O ponto alto do discurso da presidenta, e que está em todas as notícias de hoje, foi o momento em que ela garantiu que a SPM não será extinta nem fundida a outro ministério, acabando com boatos a esse respeito. No entanto, a presidenta não falou nada sobre a redução do orçamento para a SPM.

Gleisi Hoffmann, Dilma Roussef e Iriny Lopes na abertura da 3° Conferência Nacional de Políticas para as Mulheres. Foto: Roberto Stuckert Filho/PR Fonte: Blog do Planalto.

A presidenta focou seu discurso nas políticas para mulheres que perpassaram o governo Lula e que estão sendo desenvolvidas em sua gestão. Afirmou que as mulheres têm uma força imensa porque geram vida e, acrescentou que são elas as responsáveis pela criação de homens e mulheres. Reforçou a responsabilidade das mães pontuando diversas políticas públicas e benefícios voltados para a família, que tem recursos entregues diretamente a elas. Ao falar de saúde da mulher, falou apenas das gestantes e da prevenção de câncer de mama e do colo de útero, deixando de lado questões de saúde que atingem as mulheres e que não estão ligadas a reprodução.

Essas observações me parecem bastante preocupantes, pois associam mulheres a maternidade – quando maternidade deveria ser uma opção, não uma obrigação. Além disso, reforçam estereótipos sobre mulheres que vêm sendo criticados por feministas nos últimos cinquenta anos, especialmente a pressão para mulheres serem perfeitas e o mito de que só mulheres são responsáveis pela criação e educação das pessoas. Na Conferência, o discurso soou bastante deslocado. Como observou Maíra Kubík Mano: Talvez não fosse o lugar para louvar a maternidade como característica mais importante da mulher..

Um ponto específico do discurso me incomodou bastante:

Sabemos que o exercício da violência privada é um momento dramático porque mostra para crianças algo que as crianças deviam evitar também, que é o contato com uma forma de violência covarde, é o contato com uma forma de violência que não tem justificativa e, por isso, tem de ser criminalizada, sim.
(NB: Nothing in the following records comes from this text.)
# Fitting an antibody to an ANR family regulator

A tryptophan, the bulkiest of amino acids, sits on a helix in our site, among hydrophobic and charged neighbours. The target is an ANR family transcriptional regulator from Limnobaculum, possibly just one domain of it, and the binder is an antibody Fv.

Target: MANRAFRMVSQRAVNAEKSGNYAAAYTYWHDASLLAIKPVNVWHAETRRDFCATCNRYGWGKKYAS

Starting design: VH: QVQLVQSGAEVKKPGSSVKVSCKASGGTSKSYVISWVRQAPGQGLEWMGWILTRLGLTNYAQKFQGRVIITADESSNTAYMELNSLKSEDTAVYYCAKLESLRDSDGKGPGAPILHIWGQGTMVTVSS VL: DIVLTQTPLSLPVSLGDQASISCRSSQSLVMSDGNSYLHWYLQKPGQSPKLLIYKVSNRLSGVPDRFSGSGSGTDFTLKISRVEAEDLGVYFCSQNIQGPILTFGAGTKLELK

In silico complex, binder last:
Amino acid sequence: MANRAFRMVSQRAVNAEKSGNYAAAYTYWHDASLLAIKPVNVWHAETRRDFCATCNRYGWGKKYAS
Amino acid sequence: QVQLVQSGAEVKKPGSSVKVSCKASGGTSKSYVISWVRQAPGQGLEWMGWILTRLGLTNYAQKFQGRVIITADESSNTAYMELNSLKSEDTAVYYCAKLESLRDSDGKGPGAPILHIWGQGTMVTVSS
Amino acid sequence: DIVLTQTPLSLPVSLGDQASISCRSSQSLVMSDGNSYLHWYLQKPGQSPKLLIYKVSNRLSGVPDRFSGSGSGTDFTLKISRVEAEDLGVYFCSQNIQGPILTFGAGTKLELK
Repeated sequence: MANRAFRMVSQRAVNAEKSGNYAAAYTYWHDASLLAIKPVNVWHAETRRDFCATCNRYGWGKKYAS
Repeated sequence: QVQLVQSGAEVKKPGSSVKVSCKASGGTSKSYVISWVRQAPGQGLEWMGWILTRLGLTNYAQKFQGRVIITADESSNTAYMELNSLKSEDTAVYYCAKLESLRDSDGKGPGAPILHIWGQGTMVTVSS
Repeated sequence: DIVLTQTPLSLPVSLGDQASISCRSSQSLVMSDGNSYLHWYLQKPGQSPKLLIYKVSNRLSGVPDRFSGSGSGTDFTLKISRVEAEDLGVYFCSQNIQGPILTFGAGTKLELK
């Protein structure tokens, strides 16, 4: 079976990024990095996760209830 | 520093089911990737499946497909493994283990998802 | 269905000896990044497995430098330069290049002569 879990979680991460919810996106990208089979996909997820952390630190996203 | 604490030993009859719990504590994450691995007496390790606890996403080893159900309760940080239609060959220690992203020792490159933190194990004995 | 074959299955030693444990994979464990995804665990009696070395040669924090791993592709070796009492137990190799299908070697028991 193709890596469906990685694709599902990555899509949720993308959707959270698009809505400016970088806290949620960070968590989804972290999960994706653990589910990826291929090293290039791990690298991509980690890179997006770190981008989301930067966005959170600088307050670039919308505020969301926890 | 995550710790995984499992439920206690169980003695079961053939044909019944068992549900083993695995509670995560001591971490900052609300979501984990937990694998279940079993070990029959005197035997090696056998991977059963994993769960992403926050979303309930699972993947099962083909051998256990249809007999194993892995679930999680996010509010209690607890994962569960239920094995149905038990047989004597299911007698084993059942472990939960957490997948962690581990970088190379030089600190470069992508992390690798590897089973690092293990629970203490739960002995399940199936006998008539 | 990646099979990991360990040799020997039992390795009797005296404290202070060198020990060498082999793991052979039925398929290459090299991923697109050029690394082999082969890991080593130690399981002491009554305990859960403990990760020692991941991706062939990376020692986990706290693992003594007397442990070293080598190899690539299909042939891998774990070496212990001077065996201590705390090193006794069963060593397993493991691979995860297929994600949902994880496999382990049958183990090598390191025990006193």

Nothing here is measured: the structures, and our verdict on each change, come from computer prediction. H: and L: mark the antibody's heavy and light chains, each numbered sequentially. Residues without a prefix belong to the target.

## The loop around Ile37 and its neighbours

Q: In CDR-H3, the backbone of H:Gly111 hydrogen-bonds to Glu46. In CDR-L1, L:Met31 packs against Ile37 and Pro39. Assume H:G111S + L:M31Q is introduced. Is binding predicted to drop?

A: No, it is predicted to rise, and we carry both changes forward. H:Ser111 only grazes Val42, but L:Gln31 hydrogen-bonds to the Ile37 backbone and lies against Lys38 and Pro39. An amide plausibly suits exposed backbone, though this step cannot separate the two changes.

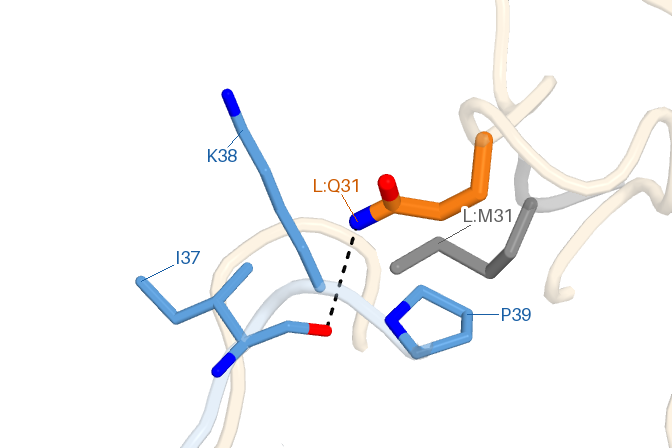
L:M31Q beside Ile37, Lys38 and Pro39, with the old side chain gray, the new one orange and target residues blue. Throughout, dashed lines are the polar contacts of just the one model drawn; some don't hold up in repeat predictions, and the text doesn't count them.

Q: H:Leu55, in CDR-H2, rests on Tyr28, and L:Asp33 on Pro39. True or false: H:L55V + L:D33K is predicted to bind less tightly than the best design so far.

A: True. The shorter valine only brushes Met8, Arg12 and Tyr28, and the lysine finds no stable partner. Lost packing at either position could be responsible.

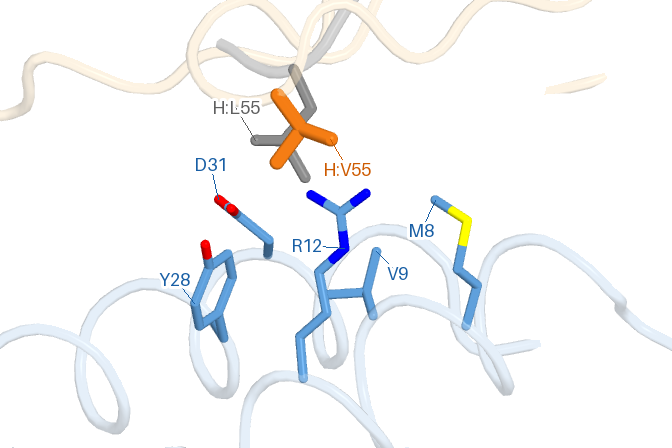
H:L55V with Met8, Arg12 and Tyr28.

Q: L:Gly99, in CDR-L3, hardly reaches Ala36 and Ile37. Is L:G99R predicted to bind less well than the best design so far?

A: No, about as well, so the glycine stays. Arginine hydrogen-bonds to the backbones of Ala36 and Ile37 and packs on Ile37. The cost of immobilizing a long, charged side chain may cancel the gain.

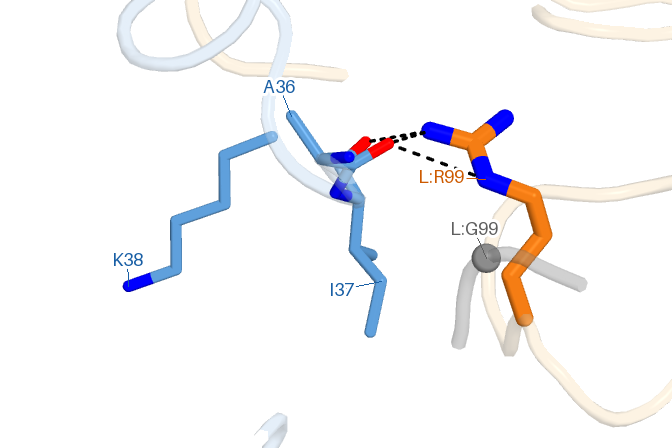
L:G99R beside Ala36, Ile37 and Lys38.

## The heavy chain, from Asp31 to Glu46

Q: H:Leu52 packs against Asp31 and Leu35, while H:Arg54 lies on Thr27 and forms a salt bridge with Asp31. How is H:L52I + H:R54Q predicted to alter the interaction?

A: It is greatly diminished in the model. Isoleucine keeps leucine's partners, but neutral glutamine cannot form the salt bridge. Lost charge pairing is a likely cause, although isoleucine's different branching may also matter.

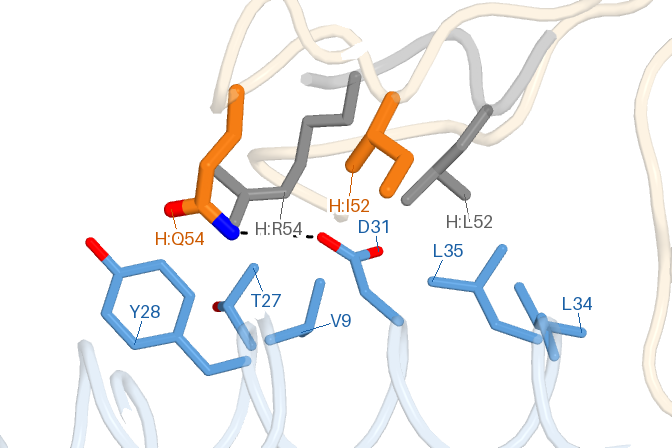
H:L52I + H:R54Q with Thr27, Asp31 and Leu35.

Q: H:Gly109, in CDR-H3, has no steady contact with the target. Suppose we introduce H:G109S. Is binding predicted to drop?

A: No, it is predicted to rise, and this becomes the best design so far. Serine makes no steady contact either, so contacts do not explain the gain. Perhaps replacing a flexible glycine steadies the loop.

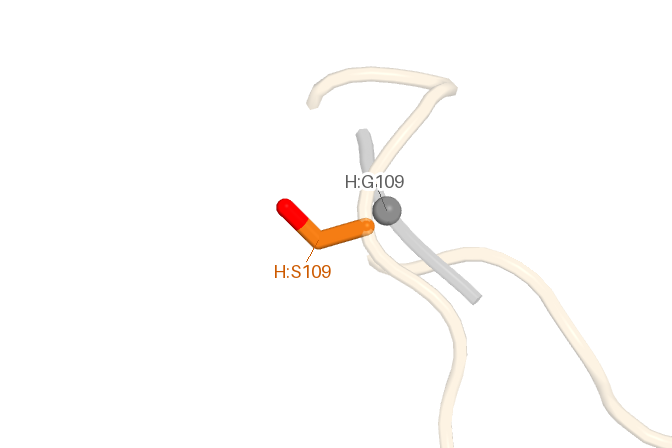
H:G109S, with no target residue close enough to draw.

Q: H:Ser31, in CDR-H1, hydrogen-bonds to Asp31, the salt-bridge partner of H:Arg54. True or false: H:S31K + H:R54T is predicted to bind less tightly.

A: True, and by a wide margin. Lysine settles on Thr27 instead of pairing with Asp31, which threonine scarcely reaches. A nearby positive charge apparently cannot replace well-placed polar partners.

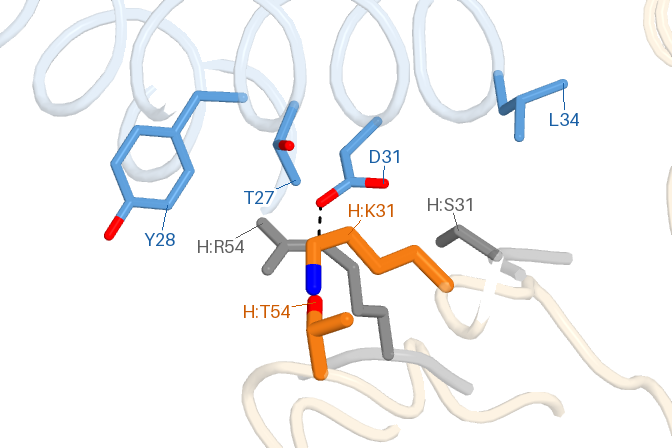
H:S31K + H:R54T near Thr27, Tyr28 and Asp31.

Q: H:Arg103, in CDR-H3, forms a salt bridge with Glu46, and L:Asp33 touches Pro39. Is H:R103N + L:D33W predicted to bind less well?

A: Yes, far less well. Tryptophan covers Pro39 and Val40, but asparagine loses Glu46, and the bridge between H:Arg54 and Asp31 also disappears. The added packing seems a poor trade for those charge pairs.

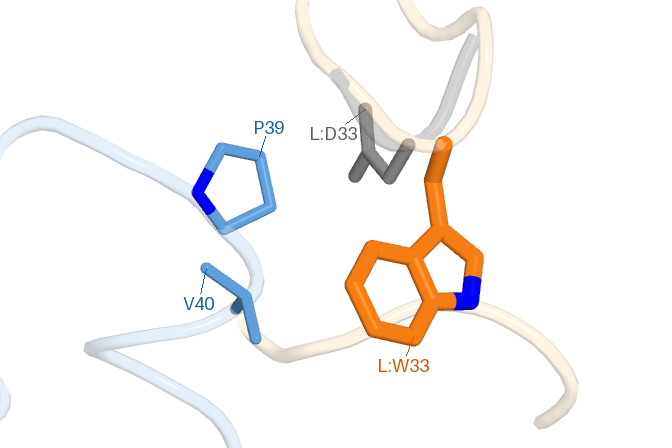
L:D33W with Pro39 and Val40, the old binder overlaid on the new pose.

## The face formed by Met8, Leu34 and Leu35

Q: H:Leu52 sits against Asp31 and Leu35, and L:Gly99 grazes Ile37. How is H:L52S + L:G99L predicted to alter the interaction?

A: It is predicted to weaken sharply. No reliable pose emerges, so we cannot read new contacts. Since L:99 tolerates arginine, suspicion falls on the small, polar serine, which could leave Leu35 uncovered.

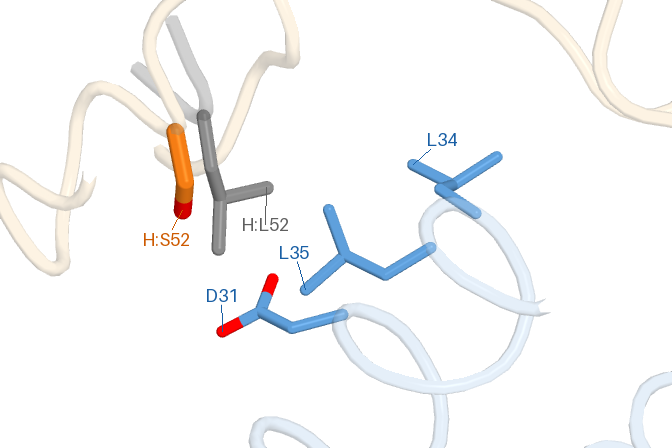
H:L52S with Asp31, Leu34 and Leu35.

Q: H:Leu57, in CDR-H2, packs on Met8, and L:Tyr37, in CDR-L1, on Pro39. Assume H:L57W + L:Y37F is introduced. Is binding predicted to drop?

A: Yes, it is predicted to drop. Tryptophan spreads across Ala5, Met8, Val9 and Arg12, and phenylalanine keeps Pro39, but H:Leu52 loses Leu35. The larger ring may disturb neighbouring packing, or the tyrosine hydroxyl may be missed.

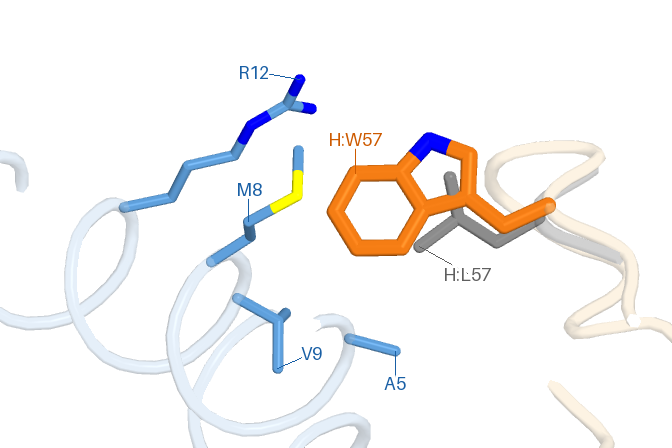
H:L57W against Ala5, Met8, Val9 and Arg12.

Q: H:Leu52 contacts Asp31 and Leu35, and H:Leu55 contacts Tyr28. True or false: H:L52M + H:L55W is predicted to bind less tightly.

A violência privada é um momento dramático porque a dignidade, a integridade física e psicológica da mulher estão sendo violadas. As crianças assistirem a momentos violentos é um problema, sim, mas menor do que a violência sofrida pela mulher, seja com ou sem testemunhas. É importante reforçar este ponto, pois a violência contra mulher não pode ser jamais relativizada em nome da família, sob pena de colocar a mulher como cidadã de segunda classe, com menos direitos do que o homem e os filhos. Preservar a família ou proteger as crianças não pode se tornar sinônimo de tolerância com a violência contra mulheres.

Espero que os debates na Conferência adotem um ponto de vista mais feminista e menos conservador do que o discurso da presidenta.

Acompanhe mais notícias pelo blog da 3° Conferência Nacional de Políticas para as Mulheres.

Quem cuida dos filhos da trabalhadora doméstica?

Texto de Cecilia Santos.

Esta semana o programa Fantástico trouxe uma matéria sobre a enorme carência de creches Brasil afora, com dados alarmantes:

  • Segundo o programa, apenas 16% das crianças com menos de 3 anos frequentam creches e 15% das cidades brasileiras não possuem uma única creche;
  • Em São Paulo, cidade mais rica do Brasil, 100 mil crianças aguardam por uma vaga (outras fontes citam 125 mil crianças). O jornal O Estado de São Paulo noticiou que o governo estadual irá investir na construção de creches, em parceria com as prefeituras, mas os investimentos atenderão apenas 3,2% do déficit de vagas;
  • Segundo dados do Cfemea, cortes no orçamento de 2011 da União reduziram os gastos previstos com educação (incluindo creches) de R$ 1 bilhão em 2010 para pouco mais de R$ 600 milhões este ano (embora fornecer creches seja responsabilidade das prefeituras, o Ministério da Educação ajuda a financiar esses gastos).

Como a legislação determina atendimento escolar obrigatório a partir dos 4 anos, administrações como a da cidade de São Paulo acabam alocando os espaços existentes para as crianças maiores, o que reduziu muito a quantidade de vagas nas creches.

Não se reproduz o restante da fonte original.